● **Instructions to follow**:
The answer must be every line below that contains the string "apparently".

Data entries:
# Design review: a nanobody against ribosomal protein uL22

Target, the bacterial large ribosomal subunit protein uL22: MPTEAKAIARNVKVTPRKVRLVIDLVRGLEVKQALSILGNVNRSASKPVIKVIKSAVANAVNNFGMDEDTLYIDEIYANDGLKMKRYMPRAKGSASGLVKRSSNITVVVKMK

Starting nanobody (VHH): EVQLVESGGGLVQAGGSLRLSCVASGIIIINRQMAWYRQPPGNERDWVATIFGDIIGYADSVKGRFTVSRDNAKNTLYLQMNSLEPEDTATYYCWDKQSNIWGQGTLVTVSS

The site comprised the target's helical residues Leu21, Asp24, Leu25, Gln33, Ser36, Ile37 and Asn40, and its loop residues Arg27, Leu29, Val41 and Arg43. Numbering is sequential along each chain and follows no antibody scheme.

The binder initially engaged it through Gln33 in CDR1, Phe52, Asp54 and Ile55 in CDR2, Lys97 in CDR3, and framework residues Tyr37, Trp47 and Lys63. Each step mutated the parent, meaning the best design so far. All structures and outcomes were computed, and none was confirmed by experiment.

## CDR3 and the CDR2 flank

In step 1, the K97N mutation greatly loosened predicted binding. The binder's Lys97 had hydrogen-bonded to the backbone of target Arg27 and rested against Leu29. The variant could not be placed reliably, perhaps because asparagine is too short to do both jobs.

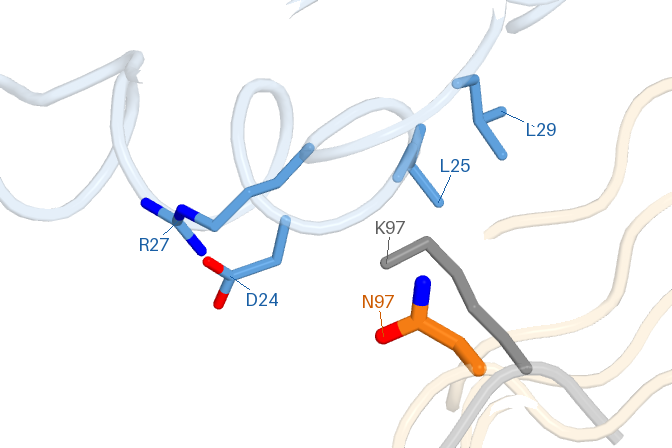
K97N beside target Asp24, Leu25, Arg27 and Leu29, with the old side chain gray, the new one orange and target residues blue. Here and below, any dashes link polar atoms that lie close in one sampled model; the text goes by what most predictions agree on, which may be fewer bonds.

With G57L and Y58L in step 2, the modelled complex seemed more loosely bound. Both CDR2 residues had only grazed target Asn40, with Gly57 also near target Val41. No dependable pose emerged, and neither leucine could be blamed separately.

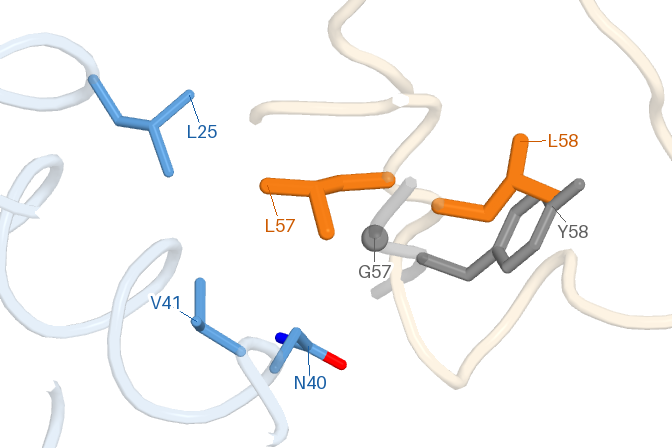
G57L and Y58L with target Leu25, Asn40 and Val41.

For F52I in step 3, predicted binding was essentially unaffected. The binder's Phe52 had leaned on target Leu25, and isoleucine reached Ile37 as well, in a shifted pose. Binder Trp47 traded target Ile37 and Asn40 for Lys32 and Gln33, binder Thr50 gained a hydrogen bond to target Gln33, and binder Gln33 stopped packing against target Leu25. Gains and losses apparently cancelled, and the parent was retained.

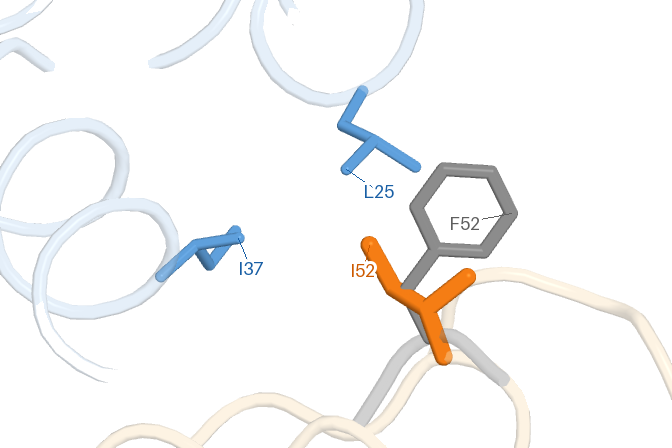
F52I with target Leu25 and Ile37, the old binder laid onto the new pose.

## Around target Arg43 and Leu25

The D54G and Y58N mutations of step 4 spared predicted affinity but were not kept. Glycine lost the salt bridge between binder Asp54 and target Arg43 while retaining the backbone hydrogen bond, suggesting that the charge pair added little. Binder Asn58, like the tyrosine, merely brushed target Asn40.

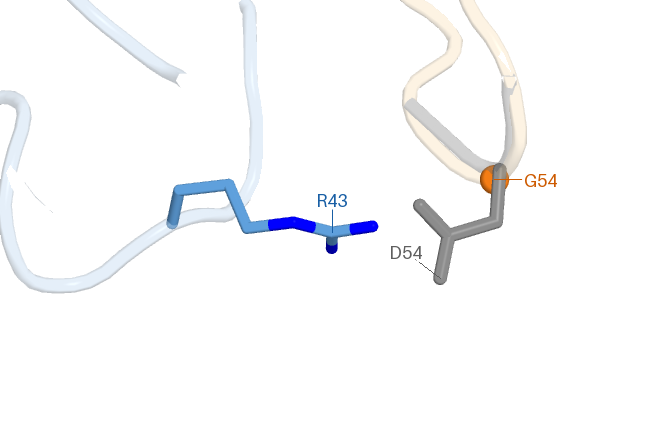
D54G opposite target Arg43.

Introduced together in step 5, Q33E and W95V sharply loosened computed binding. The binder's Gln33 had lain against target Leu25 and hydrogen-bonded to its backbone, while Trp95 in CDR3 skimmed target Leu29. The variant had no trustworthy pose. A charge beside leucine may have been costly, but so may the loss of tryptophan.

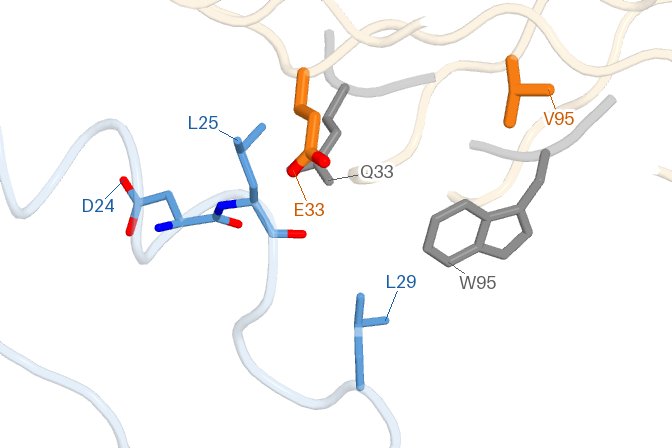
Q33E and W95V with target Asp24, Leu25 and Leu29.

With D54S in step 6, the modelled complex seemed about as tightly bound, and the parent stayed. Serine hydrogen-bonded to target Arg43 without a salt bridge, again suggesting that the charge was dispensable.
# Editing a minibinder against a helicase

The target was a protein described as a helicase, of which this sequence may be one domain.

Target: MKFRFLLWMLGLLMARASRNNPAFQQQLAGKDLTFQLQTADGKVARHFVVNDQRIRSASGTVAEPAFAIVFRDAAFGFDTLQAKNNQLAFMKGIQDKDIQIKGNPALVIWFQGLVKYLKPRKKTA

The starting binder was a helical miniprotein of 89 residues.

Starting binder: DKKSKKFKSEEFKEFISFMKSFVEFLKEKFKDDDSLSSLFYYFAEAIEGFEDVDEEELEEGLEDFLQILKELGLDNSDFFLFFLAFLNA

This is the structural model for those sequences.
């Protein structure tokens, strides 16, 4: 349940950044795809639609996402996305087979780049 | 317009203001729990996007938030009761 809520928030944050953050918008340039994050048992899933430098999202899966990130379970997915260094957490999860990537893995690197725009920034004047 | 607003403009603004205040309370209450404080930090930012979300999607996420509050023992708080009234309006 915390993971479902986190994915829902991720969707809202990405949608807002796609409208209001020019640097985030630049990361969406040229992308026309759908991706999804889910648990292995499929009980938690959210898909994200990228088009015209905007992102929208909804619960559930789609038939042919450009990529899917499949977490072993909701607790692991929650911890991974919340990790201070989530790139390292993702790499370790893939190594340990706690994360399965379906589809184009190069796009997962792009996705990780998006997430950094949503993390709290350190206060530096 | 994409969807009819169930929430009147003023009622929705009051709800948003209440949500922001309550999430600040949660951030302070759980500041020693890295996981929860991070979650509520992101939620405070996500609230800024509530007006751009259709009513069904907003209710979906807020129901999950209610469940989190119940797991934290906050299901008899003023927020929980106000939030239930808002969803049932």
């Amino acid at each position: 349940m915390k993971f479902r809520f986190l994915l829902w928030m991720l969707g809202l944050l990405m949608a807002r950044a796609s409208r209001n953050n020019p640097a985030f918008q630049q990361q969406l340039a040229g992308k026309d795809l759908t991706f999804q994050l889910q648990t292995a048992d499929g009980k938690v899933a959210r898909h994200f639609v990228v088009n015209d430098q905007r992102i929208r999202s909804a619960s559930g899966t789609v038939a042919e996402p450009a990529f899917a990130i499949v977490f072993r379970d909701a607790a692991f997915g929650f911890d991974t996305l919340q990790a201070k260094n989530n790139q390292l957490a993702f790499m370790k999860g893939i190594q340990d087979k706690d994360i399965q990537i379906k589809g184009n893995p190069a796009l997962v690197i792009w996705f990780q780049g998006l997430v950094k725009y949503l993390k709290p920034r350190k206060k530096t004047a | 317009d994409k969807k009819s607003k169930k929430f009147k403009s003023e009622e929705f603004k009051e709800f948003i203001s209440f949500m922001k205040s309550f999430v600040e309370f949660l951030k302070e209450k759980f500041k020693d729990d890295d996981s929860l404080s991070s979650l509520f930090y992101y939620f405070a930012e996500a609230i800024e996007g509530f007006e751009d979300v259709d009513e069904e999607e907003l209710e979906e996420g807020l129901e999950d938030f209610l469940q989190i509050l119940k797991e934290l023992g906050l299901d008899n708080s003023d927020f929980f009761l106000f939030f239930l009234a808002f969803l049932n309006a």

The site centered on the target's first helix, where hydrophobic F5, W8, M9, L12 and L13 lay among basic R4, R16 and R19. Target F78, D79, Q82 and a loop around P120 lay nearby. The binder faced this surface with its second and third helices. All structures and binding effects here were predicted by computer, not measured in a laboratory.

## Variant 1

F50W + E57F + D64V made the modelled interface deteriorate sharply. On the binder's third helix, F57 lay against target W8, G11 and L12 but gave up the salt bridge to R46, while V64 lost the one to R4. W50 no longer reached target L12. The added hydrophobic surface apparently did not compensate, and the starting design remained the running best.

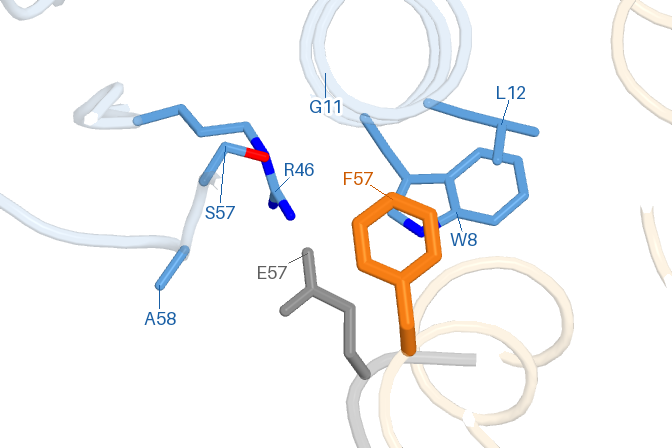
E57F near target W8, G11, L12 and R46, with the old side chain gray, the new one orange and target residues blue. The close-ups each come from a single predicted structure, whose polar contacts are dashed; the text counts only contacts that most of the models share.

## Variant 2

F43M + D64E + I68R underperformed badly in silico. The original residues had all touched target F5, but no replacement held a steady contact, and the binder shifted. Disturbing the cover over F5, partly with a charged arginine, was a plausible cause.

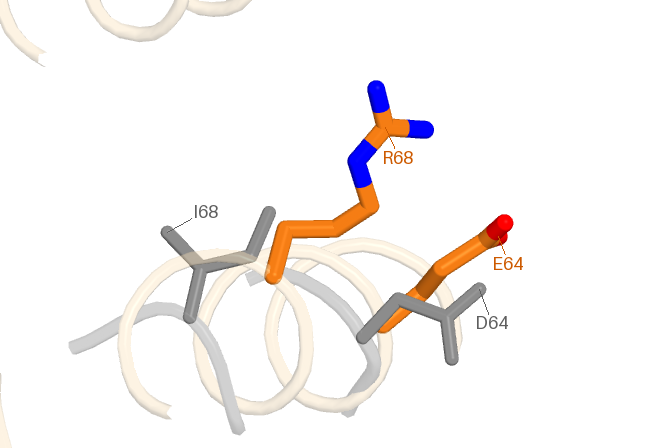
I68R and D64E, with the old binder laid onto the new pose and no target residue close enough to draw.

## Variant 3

● **Task response**:
For F52I in step 3, predicted binding was essentially unaffected. The binder's Phe52 had leaned on target Leu25, and isoleucine reached Ile37 as well, in a shifted pose. Binder Trp47 traded target Ile37 and Asn40 for Lys32 and Gln33, binder Thr50 gained a hydrogen bond to target Gln33, and binder Gln33 stopped packing against target Leu25. Gains and losses apparently cancelled, and the parent was retained.
F50W + E57F + D64V made the modelled interface deteriorate sharply. On the binder's third helix, F57 lay against target W8, G11 and L12 but gave up the salt bridge to R46, while V64 lost the one to R4. W50 no longer reached target L12. The added hydrophobic surface apparently did not compensate, and the starting design remained the running best.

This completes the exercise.